The Stoxx 600 Banks index was up 0.6%, slightly outperforming a 0.3% rise in the Stoxx 600 index. Spanish banks in particular were lifted by the ruling, a reflection of the concern that they’ll be needing the capital relief more than most if the second wave of Covid-19 infections really derails the summer tourist season.
The ECB is, however, exacting a price for its generosity. It extended its recommendation that banks pay no dividends by another six months to the end of the year (although it will review that decision at the end of the quarter). That will annoy UniCredit’s (MI:CRDI) Jean-Pierre Mustier in particular, who had big plans for capital returns until the crisis broke.

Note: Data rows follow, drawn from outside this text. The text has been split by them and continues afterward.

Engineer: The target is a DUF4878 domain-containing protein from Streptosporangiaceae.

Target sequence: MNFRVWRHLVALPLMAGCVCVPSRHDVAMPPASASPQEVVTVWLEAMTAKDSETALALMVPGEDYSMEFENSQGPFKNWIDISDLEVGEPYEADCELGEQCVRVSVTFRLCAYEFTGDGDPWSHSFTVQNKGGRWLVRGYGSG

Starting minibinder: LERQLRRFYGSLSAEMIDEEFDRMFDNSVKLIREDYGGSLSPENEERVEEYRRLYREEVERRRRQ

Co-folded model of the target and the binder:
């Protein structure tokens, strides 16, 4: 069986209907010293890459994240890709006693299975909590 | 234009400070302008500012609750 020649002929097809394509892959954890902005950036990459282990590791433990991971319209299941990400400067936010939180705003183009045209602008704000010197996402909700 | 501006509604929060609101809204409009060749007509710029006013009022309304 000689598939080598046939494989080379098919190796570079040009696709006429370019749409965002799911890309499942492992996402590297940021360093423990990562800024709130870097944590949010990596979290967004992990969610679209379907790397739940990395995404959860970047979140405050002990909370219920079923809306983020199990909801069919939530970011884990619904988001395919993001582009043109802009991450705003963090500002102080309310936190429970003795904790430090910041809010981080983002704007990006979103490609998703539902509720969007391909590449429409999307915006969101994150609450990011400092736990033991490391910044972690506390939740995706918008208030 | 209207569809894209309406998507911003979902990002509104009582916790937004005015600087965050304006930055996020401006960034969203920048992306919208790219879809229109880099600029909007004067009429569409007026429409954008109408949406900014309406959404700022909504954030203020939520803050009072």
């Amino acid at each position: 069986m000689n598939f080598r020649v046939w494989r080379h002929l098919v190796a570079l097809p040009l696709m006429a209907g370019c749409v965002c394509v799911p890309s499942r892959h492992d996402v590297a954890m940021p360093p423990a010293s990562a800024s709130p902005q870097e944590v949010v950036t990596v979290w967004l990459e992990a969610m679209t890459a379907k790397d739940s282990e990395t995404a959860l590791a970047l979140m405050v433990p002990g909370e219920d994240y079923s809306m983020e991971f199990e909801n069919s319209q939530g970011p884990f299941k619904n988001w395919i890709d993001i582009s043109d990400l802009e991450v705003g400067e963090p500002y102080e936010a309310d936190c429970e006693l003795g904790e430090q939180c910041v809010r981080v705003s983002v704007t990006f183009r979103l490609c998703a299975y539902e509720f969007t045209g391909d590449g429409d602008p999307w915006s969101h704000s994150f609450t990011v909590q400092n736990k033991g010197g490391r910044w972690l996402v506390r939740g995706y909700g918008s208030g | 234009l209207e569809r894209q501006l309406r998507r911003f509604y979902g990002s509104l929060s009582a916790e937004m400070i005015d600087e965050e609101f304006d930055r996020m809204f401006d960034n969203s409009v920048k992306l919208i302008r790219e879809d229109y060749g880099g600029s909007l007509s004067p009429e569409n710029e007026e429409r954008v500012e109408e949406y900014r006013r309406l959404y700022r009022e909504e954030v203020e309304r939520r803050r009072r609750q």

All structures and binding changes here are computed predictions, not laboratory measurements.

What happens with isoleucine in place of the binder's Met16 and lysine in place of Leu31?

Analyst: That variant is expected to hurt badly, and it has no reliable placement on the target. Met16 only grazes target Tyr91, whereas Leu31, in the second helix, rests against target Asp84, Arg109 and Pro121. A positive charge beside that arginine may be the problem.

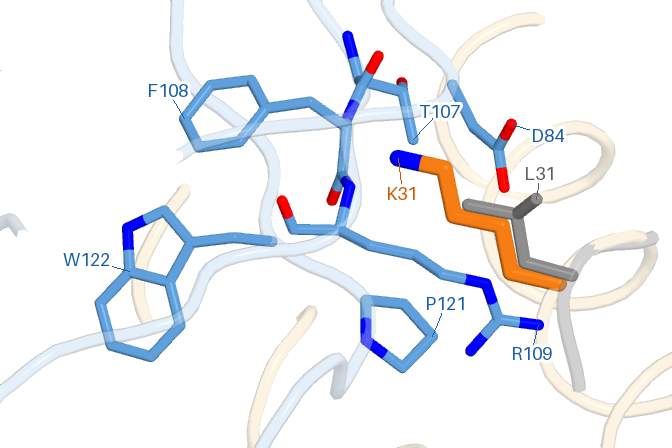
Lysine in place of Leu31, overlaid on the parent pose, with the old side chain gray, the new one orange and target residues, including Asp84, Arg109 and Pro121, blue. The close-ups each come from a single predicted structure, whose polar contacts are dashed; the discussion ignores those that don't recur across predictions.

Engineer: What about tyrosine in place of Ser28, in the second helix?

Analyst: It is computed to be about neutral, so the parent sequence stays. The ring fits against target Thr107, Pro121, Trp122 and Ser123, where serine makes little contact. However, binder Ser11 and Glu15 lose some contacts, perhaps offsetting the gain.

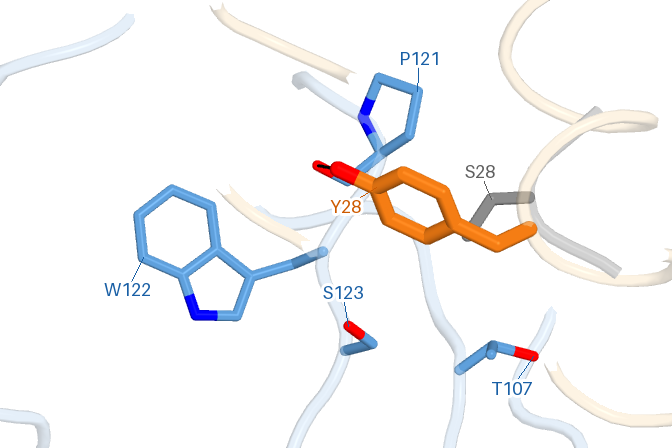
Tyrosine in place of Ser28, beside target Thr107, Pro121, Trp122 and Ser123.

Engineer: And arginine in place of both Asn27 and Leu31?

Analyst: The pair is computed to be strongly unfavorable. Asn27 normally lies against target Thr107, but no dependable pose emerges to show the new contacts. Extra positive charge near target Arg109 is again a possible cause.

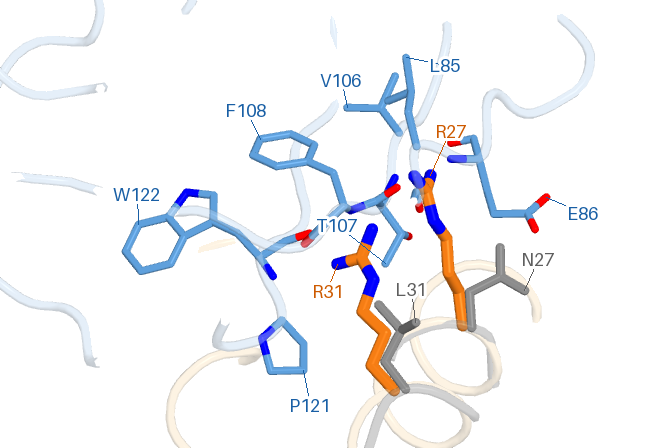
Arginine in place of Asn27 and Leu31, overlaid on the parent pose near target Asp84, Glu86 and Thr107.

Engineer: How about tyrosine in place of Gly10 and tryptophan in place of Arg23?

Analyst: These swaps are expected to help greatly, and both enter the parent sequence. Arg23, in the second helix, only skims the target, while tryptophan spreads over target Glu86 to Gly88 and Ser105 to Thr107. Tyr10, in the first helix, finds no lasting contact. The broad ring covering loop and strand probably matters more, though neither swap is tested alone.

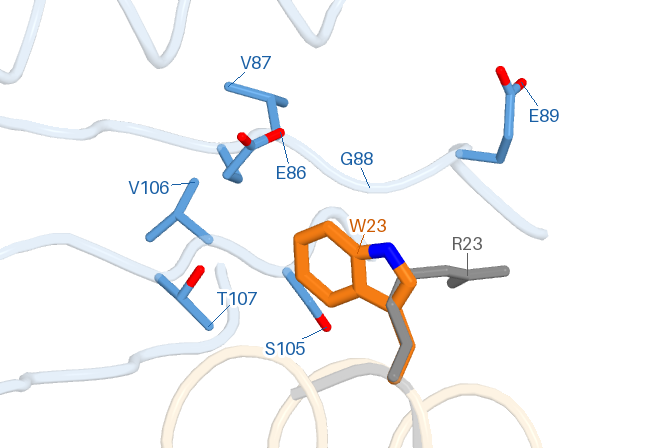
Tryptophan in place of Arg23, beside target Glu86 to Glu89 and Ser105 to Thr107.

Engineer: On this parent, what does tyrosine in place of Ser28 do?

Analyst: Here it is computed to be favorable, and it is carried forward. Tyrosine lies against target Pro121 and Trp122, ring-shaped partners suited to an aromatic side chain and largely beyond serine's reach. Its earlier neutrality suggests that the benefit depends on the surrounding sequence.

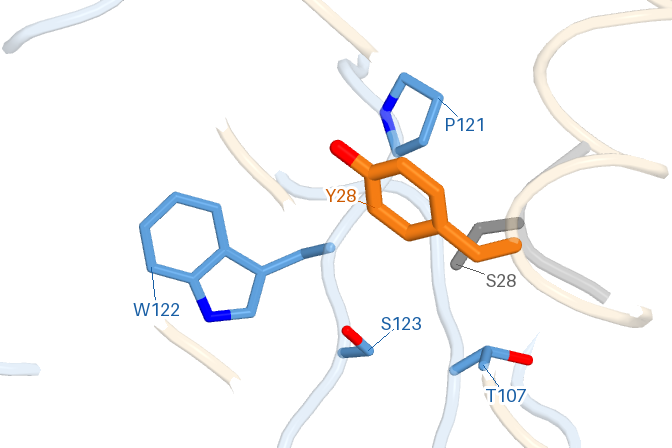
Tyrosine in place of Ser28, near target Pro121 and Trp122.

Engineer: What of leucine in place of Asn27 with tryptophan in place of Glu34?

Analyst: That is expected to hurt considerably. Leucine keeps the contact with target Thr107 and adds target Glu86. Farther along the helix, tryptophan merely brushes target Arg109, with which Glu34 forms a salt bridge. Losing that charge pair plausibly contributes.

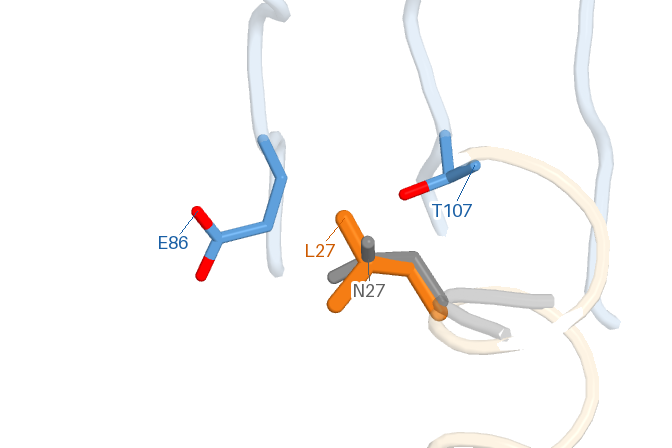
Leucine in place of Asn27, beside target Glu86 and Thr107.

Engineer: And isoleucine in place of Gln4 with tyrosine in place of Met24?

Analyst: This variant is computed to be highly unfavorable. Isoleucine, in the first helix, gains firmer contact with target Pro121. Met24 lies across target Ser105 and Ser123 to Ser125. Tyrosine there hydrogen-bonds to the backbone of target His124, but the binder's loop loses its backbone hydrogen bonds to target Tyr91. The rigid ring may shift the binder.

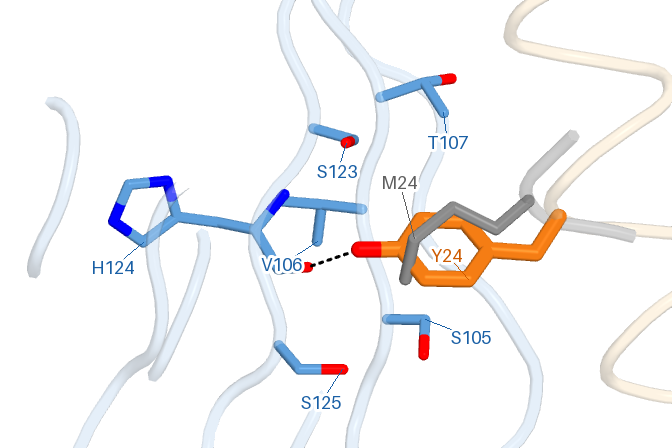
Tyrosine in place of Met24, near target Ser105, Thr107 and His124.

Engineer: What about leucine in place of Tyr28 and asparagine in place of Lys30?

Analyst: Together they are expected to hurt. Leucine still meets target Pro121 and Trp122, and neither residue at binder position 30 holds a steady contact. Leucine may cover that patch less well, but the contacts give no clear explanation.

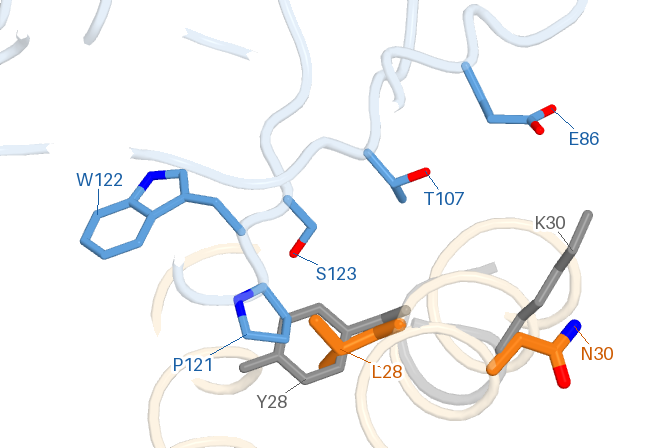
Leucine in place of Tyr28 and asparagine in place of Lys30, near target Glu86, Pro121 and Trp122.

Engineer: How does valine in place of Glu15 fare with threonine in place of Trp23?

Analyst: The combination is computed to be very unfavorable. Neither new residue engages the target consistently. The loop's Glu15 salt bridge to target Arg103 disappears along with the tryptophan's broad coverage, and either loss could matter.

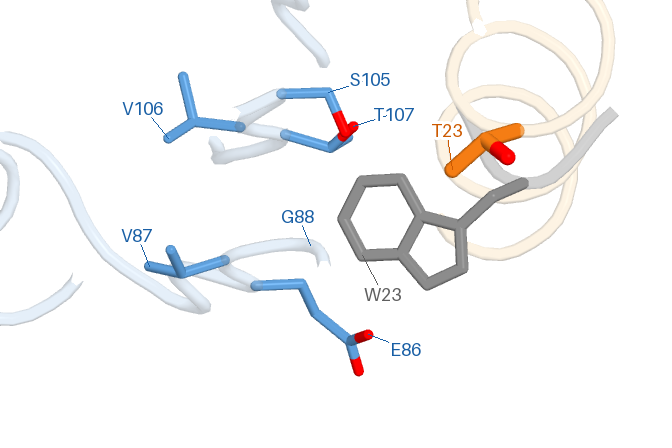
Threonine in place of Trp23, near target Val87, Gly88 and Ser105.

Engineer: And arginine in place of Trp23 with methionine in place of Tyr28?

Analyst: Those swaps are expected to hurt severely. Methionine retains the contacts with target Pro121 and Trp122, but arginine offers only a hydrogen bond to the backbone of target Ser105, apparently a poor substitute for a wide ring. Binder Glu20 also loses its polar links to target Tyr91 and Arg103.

The central bank said it “commits to allow banks to operate below the P2G and the combined buffer requirement until at least end-2022…without automatically triggering supervisory actions.”
P2G, or Pillar II Guidance – is the capital ratio that the ECB tailors for each of the banks under its direct supervision. It reflects the degree of concern that the ECB has about a bank’s specific business model and balance sheet strength. Basically, the P2G capital ratio recommendation is the threshold at which the warning lights turn from amber to red.
The ECB had already signalled in March that it wanted banks to avoid foreclosing on bad debts in a hurry. It feared that panicked attempts to ringfence the financial system would make the Covid-19 downturn worse and, in doing so, ultimately raise the risk of a new financial crisis.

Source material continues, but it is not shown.